| How do we determine whether two things are similar? |
There are many ways in which to describe things as being the same or different, but the similarity of two items cannot be understood without knowing how / in what sense / in what respect the items are being compared. That is, similarity goes beyond simply comparing two items. It also involves the context in which the comparison is made. As suggested in this research, that context is predetermined by the nature of the relationships we perceive between the items being compared.
Goodman claimed that the similarity of A to B is in an ill-defined, meaningless notion unless one can say “in what respects” [context] A is similar to B. He argued that similarity, like motion, requires a frame of reference [context]. Just as one has to say what something is moving in relation to, one also must specify in what respects [context] two things are similar. For example, if Mary says that John is similar to Bill, one may have no idea what she means until she adds the observation [context] that they both are avid chess players (p. 254) …

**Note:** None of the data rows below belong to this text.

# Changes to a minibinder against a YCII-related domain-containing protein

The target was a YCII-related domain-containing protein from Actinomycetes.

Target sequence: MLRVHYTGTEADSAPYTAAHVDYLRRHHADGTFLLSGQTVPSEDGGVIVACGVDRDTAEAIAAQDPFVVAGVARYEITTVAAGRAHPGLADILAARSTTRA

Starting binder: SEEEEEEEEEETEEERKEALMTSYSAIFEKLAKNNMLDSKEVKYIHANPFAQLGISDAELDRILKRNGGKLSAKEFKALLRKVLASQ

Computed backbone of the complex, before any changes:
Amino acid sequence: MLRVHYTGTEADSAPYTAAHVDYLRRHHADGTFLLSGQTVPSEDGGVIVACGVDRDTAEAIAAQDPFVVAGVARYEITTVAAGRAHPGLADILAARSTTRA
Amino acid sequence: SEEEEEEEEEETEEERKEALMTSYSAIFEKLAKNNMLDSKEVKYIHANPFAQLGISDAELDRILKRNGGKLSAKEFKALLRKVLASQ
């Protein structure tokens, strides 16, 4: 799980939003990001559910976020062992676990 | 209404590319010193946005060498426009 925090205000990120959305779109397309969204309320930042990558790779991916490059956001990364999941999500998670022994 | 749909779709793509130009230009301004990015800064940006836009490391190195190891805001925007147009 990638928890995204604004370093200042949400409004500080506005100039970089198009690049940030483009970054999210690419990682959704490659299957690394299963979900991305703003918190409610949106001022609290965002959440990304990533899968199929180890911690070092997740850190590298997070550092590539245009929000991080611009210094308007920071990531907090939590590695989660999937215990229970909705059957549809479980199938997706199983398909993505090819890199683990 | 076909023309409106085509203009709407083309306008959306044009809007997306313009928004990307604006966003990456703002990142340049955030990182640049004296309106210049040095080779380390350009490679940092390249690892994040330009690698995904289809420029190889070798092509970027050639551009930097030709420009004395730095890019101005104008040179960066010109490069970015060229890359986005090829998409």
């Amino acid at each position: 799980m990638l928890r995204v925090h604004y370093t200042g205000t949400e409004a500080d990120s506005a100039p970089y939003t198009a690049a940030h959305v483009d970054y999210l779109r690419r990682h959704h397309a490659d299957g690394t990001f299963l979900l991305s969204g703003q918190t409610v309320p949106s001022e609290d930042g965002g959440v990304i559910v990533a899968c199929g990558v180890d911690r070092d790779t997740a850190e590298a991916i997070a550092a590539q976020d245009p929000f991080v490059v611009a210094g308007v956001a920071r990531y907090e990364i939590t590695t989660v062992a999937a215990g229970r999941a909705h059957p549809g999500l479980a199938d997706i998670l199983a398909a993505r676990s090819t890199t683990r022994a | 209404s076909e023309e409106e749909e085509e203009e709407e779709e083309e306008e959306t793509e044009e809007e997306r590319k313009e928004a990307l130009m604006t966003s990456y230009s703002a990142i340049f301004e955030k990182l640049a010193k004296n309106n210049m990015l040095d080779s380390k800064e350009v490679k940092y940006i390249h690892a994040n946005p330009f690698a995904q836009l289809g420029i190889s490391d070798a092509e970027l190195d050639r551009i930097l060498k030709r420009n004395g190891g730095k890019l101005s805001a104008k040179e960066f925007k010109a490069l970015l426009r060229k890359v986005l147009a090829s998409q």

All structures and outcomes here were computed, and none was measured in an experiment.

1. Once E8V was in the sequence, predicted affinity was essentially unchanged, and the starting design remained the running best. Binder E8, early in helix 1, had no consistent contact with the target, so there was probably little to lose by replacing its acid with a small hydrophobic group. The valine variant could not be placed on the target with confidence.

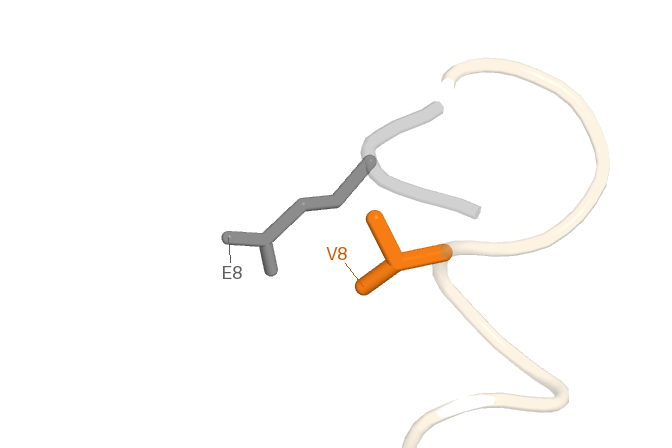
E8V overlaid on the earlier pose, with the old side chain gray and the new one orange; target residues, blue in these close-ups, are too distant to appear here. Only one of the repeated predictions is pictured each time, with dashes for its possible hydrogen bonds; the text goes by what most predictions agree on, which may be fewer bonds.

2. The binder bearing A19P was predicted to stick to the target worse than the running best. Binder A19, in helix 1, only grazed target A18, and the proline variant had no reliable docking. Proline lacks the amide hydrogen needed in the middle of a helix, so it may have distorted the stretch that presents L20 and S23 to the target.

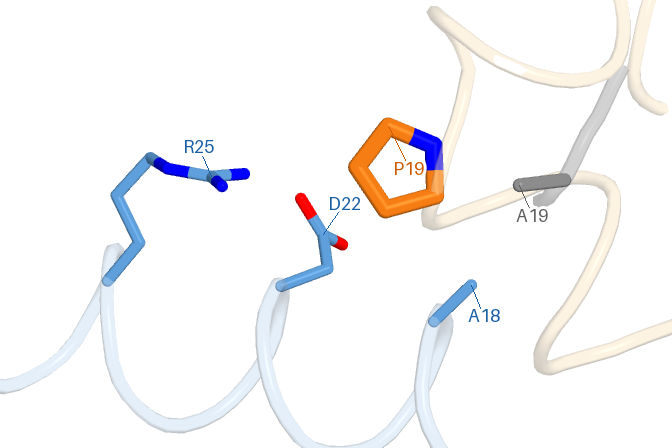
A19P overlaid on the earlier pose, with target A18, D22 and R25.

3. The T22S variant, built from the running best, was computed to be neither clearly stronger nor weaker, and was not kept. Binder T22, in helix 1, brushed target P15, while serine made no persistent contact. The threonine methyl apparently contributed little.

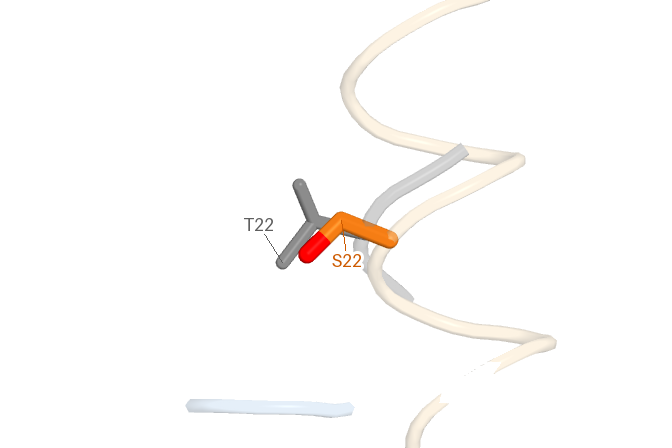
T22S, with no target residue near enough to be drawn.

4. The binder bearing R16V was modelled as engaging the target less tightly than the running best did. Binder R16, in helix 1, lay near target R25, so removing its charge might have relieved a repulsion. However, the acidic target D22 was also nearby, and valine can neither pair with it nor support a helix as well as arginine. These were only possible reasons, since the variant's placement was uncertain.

[Goodman] called similarity a chameleon, but we believe that similarity is more like two yoked chameleons: The entities entering into a comparison jointly constrain one another and jointly determine the outcome of a similarity comparison. (That is, paradoxically, two chameleons may behave in a more orderly manner than one.) Thus, [the concept of] similarity is changeable and context dependent [across various instances] but systematically fixed in context [for a specific instance] (p. 272) …
[O]ur observations suggest that the effective representations of [two terms being compared] are determined in the context of comparison, not prior to it. It is as if the two terms were dancers: Each dancer may have a repertoire of stylistic preferences, but the actual performance depends on an interaction between the two (p.275).
Medin, D. L., Goldstone, R. L., & Gentner, D. (1993). Respects for similarity. Psychological Review, 100, 254-278.